Work instructions: Scan the entries for lines with the word "formed", then copy those lines.

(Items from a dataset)
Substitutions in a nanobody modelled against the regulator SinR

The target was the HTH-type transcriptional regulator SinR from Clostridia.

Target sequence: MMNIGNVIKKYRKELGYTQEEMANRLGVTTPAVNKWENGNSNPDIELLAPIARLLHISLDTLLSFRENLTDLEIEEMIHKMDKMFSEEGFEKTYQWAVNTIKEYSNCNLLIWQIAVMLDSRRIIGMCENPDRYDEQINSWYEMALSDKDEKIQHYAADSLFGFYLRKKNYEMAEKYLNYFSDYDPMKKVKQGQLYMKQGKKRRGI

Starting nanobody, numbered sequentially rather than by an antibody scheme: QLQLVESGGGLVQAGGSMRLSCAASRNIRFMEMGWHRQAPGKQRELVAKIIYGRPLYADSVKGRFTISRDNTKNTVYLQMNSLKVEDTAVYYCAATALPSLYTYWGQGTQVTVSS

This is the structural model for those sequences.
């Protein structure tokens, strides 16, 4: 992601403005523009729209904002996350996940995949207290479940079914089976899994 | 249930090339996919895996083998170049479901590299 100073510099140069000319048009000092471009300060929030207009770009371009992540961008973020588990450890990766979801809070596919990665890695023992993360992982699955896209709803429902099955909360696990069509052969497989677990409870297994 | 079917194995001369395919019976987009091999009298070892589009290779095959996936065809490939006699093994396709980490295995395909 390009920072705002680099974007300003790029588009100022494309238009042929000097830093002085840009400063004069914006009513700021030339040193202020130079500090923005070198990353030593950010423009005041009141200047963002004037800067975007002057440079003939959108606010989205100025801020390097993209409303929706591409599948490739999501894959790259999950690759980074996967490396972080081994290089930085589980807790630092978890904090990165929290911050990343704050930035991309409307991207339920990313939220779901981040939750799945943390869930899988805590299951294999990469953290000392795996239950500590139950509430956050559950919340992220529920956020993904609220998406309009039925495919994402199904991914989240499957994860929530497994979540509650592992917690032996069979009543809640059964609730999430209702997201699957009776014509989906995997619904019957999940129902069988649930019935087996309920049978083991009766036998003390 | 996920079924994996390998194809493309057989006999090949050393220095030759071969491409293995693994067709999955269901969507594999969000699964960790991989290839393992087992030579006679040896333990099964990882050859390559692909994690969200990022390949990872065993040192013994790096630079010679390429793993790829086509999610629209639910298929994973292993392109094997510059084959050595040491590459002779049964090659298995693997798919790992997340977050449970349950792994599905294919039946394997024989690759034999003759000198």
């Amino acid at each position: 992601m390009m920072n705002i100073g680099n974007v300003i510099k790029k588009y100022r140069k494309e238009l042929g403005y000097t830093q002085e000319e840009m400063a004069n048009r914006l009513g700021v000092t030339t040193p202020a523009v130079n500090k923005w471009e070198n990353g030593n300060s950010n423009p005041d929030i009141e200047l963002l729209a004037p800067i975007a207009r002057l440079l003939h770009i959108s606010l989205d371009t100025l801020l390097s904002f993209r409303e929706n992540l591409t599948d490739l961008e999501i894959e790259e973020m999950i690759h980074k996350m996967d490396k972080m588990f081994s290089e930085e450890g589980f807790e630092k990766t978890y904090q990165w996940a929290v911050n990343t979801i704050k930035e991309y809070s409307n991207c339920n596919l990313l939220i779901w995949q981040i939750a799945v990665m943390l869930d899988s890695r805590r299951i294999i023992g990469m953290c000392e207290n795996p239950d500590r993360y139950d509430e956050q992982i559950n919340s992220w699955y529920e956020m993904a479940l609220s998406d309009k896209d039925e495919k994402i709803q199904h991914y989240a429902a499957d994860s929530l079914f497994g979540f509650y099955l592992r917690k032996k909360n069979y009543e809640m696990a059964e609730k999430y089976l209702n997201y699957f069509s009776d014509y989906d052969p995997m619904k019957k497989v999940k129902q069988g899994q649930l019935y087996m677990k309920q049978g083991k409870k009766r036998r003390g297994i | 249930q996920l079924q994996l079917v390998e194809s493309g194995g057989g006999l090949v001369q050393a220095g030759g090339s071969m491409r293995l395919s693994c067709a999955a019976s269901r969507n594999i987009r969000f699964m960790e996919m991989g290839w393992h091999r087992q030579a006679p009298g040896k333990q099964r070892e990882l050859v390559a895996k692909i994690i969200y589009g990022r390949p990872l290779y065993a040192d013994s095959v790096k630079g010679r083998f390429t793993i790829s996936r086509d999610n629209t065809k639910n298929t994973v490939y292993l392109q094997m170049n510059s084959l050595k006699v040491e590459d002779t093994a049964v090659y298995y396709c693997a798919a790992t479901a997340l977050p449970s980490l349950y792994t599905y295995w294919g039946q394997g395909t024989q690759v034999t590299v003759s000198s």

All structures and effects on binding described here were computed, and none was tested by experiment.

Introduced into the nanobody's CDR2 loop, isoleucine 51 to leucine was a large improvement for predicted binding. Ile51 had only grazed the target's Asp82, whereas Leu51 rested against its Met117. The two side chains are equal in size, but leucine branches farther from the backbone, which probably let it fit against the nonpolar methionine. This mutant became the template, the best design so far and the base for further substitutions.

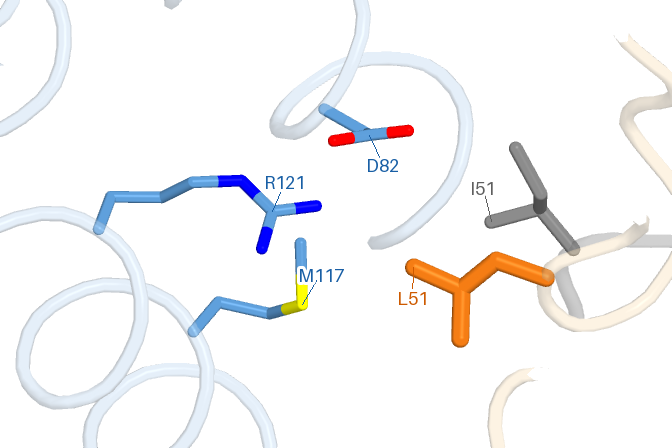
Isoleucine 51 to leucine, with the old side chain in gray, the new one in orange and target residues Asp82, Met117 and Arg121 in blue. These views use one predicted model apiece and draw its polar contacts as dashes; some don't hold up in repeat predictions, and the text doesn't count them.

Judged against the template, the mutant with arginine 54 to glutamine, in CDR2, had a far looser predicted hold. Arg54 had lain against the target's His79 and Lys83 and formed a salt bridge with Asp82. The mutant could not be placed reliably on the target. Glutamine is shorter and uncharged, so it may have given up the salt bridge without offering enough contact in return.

==

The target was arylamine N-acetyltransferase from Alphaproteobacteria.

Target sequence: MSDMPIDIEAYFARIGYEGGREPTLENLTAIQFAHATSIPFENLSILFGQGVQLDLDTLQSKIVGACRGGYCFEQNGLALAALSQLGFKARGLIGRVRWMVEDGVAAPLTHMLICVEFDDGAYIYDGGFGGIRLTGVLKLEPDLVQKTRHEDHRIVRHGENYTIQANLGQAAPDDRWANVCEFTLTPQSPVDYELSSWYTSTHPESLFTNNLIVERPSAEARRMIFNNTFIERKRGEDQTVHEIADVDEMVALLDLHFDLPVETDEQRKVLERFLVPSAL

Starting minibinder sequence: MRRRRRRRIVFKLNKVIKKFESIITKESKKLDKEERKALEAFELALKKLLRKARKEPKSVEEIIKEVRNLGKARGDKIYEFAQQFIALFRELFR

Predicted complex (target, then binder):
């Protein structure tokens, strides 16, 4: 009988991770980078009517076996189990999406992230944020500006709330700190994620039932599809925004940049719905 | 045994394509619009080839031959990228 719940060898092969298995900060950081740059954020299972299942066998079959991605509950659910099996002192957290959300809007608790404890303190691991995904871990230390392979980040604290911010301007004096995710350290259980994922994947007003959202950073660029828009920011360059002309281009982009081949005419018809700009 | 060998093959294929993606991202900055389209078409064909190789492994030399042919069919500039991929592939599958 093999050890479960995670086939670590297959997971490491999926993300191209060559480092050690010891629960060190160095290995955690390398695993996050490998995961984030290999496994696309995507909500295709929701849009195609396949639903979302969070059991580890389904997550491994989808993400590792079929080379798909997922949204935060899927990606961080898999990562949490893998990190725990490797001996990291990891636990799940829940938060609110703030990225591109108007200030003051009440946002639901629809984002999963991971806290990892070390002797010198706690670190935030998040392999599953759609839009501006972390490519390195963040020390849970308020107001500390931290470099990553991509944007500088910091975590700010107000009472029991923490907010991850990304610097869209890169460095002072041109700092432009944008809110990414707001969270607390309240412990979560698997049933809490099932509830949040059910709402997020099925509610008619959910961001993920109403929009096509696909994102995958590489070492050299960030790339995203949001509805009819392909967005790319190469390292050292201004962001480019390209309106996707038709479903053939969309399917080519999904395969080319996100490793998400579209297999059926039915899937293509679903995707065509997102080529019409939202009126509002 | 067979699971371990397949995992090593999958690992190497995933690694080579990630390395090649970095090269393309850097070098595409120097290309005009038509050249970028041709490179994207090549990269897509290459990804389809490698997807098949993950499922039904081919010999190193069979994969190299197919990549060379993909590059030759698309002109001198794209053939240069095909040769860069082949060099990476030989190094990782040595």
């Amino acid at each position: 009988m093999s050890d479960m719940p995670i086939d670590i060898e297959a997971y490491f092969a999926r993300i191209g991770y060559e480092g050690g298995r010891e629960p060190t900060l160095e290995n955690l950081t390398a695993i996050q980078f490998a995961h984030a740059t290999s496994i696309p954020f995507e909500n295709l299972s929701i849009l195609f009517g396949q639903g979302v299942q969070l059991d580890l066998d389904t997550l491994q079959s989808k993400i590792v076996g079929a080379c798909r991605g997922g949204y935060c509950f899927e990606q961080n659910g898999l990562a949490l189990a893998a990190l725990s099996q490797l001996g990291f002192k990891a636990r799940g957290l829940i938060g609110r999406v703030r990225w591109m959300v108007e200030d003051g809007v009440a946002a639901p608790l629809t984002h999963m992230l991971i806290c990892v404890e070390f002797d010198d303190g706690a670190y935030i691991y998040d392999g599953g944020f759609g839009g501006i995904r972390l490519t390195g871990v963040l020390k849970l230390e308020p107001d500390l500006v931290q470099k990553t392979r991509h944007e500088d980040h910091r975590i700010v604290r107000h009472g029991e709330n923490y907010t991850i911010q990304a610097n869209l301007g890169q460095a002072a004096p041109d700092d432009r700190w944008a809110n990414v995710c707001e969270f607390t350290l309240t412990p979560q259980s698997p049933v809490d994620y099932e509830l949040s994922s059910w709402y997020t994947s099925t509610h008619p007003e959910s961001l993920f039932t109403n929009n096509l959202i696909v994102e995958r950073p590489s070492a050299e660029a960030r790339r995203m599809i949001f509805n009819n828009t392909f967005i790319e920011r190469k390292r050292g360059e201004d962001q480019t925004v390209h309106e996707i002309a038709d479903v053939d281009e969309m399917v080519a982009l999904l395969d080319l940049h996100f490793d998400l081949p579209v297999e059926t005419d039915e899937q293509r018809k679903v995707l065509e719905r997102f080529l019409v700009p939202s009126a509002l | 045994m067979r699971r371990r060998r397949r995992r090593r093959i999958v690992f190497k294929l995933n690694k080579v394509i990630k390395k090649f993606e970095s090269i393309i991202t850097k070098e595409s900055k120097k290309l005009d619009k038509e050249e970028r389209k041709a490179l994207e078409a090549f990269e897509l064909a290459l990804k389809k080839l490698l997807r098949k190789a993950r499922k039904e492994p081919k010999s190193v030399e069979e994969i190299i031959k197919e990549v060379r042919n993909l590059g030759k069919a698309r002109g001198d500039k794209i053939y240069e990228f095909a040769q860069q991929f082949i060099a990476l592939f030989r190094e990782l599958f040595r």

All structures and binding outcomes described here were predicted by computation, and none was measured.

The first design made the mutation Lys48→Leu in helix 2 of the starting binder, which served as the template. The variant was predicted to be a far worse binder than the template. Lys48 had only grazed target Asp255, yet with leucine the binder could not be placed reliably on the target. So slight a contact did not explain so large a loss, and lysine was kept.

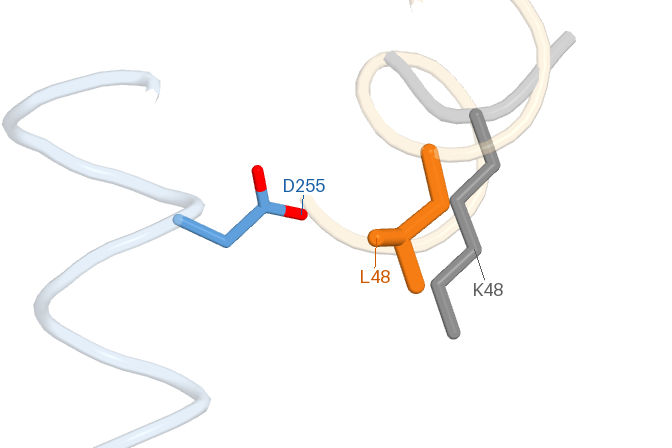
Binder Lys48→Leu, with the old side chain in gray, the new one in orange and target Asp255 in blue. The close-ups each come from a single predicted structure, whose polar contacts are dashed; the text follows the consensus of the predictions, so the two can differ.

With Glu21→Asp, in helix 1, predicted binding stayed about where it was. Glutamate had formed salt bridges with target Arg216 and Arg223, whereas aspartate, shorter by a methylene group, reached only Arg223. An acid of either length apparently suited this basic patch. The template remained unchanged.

Solution:
Judged against the template, the mutant with arginine 54 to glutamine, in CDR2, had a far looser predicted hold. Arg54 had lain against the target's His79 and Lys83 and formed a salt bridge with Asp82. The mutant could not be placed reliably on the target. Glutamine is shorter and uncharged, so it may have given up the salt bridge without offering enough contact in return.
With Glu21→Asp, in helix 1, predicted binding stayed about where it was. Glutamate had formed salt bridges with target Arg216 and Arg223, whereas aspartate, shorter by a methylene group, reached only Arg223. An acid of either length apparently suited this basic patch. The template remained unchanged.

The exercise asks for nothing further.